Sans avoir trop besoin de leur tirer les vers du nez, j’apprends que deux bateaux sont passés avant nous, sans s’arrêter. Le premier étant sans doute celui d’Alexia, qui a salué les villageois de loin. Le second, nous l’imaginons, celui d’Oberron. En tout cas, si c’est lui, il n’a même pas pris la peine de les saluer.
Après leur avoir promis de leur laisser du matériel – surtout du fer – au retour de notre expédition, nous recueillons quelques confessions de la part de Tarun : la moitié des tombes du cimetière – une demi-douzaine – a été pillée et vidée de ses corps très récemment. On va voir ça discrètement pour ne pas effrayer les villageois. On doit lui confirmer ce qu’il s’est passé à Corvis, sachant que la fautive est celle qui barrait le premier bateau.
Je lui demande, si jamais il voit les bateaux revenir sans nous, de faire son possible pour les retenir par des moyens pacifiques, sans prendre de risques.
On rentre ensuite dîner des spécialités locales disons… intéressantes. L’alcool fort aide à les faire passer.
Je reste seul avec Albérich à dormir dans la salle commune, les autres dorment dans le bateau.

3 Vendarl

Journée de voyage tranquille. Je continue d’aider à la manœuvre, un peu avec Boris, tout en surveillant en amont à la longue-vue les passages potentiellement dangereux.

4 Vendarl

Jusqu’au soir, il faut bien dire qu’on s’fait tout de même un peu chier…

5 Vendarl

La journée d’hier était pénible, mais bon, c’était préférable à ce qui nous attend en fin de nuit, pendant le dernier quart de Venaka Ainsworth. Elle prévient qu’on a de la visite. Je me réveille et suis aussitôt Boris qui rejoint Venaka sur le pont. Pour ma part, je grimpe sur le toit des cabines. On est attaqués par huit créatures des marais ressemblant à des zombies ayant croupi sous l’eau pendant plusieurs semaines. Venaka et Boris s’occupent de retenir la horde et j’en descends pour ma part trois des huit, dont un sur lequel je dois sauter pour aider le capitaine du navire. Beurk !
Quant à Albérich, il ne devait pas être bien réveillé car ses coups ont bien raté les créatures du marais, mais n’ont pas manqué la tête du capitaine. Heureusement, on ne déplore aucun blessé grave. La fin de la nuit reste toutefois tendue. Au matin, je vérifie au loin pour voir s’il peut y avoir des traces de la provenance de ces êtres, mais rien…

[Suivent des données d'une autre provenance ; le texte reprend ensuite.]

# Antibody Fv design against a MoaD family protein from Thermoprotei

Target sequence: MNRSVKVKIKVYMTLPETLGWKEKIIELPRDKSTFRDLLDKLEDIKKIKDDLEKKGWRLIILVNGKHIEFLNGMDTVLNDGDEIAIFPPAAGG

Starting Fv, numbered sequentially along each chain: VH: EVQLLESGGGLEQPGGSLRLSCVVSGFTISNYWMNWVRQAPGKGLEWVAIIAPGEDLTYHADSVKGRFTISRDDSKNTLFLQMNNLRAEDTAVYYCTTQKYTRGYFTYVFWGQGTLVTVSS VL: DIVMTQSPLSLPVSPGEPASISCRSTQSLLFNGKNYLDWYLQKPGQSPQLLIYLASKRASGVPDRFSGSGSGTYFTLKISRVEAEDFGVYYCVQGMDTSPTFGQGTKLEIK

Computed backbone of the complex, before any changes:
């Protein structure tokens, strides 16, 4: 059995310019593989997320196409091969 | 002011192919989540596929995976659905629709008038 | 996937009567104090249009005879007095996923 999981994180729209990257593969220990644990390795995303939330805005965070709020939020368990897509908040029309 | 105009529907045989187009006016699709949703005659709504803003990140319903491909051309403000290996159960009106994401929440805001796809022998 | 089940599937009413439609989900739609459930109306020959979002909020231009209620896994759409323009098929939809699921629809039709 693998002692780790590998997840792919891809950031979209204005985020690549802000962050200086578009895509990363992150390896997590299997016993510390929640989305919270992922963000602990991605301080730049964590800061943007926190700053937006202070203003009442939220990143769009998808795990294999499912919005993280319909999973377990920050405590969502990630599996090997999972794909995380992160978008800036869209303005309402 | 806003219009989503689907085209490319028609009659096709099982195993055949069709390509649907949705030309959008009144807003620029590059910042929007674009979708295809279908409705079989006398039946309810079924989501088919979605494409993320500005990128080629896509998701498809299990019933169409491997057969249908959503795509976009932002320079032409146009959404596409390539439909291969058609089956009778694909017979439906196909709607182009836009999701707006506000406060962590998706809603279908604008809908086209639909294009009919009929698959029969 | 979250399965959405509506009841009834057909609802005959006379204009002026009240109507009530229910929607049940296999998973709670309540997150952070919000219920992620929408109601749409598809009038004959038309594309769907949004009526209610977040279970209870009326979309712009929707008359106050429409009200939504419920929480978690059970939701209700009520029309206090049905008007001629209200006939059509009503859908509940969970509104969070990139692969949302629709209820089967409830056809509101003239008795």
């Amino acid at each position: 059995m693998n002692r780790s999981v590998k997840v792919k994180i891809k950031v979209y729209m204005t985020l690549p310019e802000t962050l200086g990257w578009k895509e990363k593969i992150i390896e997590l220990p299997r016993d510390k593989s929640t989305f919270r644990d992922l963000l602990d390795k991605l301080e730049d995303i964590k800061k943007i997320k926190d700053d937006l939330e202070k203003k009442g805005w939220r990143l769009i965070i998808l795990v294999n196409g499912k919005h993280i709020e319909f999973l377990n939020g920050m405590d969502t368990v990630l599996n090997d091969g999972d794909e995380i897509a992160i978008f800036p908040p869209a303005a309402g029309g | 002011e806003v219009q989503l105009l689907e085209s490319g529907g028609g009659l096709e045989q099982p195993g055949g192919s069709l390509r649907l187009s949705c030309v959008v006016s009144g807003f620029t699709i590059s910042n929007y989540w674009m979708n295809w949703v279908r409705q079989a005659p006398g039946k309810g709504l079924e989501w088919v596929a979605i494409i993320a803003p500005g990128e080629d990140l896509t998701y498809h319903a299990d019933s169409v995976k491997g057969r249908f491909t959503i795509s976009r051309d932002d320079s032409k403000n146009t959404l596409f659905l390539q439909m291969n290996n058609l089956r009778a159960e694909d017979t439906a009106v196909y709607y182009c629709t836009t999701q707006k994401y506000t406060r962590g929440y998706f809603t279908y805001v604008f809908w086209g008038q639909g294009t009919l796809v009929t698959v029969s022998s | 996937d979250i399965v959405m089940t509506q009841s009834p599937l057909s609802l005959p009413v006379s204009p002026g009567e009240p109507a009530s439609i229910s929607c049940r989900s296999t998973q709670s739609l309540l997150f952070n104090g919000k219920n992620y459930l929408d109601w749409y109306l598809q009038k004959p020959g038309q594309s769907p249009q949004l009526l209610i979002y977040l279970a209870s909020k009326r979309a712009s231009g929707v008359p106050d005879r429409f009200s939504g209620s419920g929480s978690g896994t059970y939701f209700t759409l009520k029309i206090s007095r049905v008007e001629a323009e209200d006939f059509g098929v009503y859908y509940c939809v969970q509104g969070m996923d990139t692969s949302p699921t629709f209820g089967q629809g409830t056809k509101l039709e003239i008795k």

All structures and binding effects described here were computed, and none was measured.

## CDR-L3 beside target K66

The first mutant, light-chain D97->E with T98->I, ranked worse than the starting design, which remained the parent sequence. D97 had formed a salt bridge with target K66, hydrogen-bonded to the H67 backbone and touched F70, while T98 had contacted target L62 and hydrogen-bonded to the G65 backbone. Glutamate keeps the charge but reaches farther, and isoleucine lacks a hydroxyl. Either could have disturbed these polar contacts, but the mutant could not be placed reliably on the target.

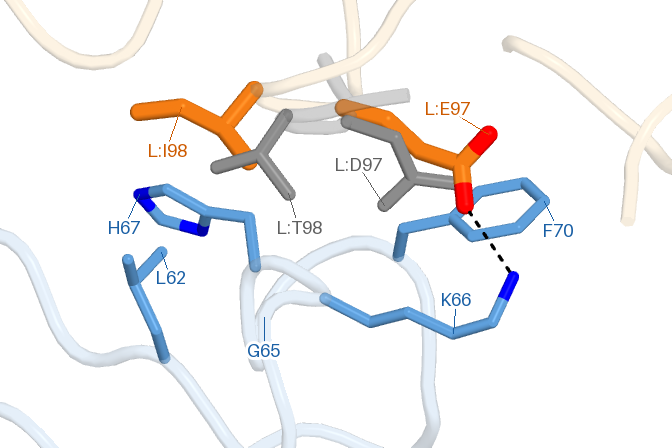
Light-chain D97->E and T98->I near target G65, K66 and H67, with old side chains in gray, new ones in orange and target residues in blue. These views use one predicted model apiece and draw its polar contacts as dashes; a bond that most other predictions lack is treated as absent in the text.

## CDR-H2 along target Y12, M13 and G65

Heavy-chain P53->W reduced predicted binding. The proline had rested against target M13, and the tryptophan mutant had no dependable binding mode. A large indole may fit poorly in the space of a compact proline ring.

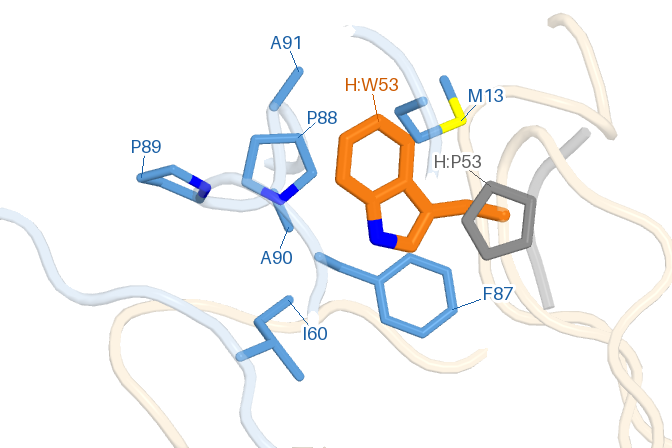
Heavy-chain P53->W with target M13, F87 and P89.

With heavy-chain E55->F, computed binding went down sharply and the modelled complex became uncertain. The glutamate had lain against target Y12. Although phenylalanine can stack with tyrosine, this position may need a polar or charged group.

Cette journée est décidément merdique. Le cours d’eau se rétrécit beaucoup et on finit par être bloqués par un tronc tombé en travers de l’eau.
Albérich et Boris prennent une scie pour s’occuper du côté des racines en tombent lamentablement dans l’eau en y allant : ça glisse !
De mon côté, j’emprunte une hache pour avancer le travail côté cime. Je suis rejoint un peu plus tard par Killian.
On n’a pas le temps d’avancer trop qu’une troupe de gobbers surgit à deux pas de moi.
Ils me tiennent en joue et veulent notre bateau. Je parviens à gagner un peu de temps en négociant pour qu’on leur donne la cargaison, mais ils sont très nerveux et ne parlent pas très bien, difficile de communiquer. Devant l’impasse, Boris finit par tirer un coup de feu. Je plonge dans l’eau en enjoignant Killian de faire de même. Lorsque je ressors un peu plus loin, les gobbers ne bougent plus, sauf un qui me saute dessus et me blesse avant que je ne puisse l’occire pour me défendre. Albérich a fait pousser les ronces à leurs pieds et ceux qui bougent en meurent. Il leur demande de jeter leurs armes et de repartir d’où ils viennent pour lever son sort, ce qu’ils promettent.
Cette tribu n’a aucune parole et ils repartent aussitôt à l’assaut avec leurs dagues. Je fais surgir un puissant canon qui monte d’une tourelle de la cabine. Cette vision ne les impressionne pas : sont-ils sans peur ou trop bêtes pour comprendre ce qu’ils voient ? Cependant, ils sont à nouveau rapidement emprisonnés par les branches levées par Albérich et j’en profite pour rentrer la tourelle dans la cabine.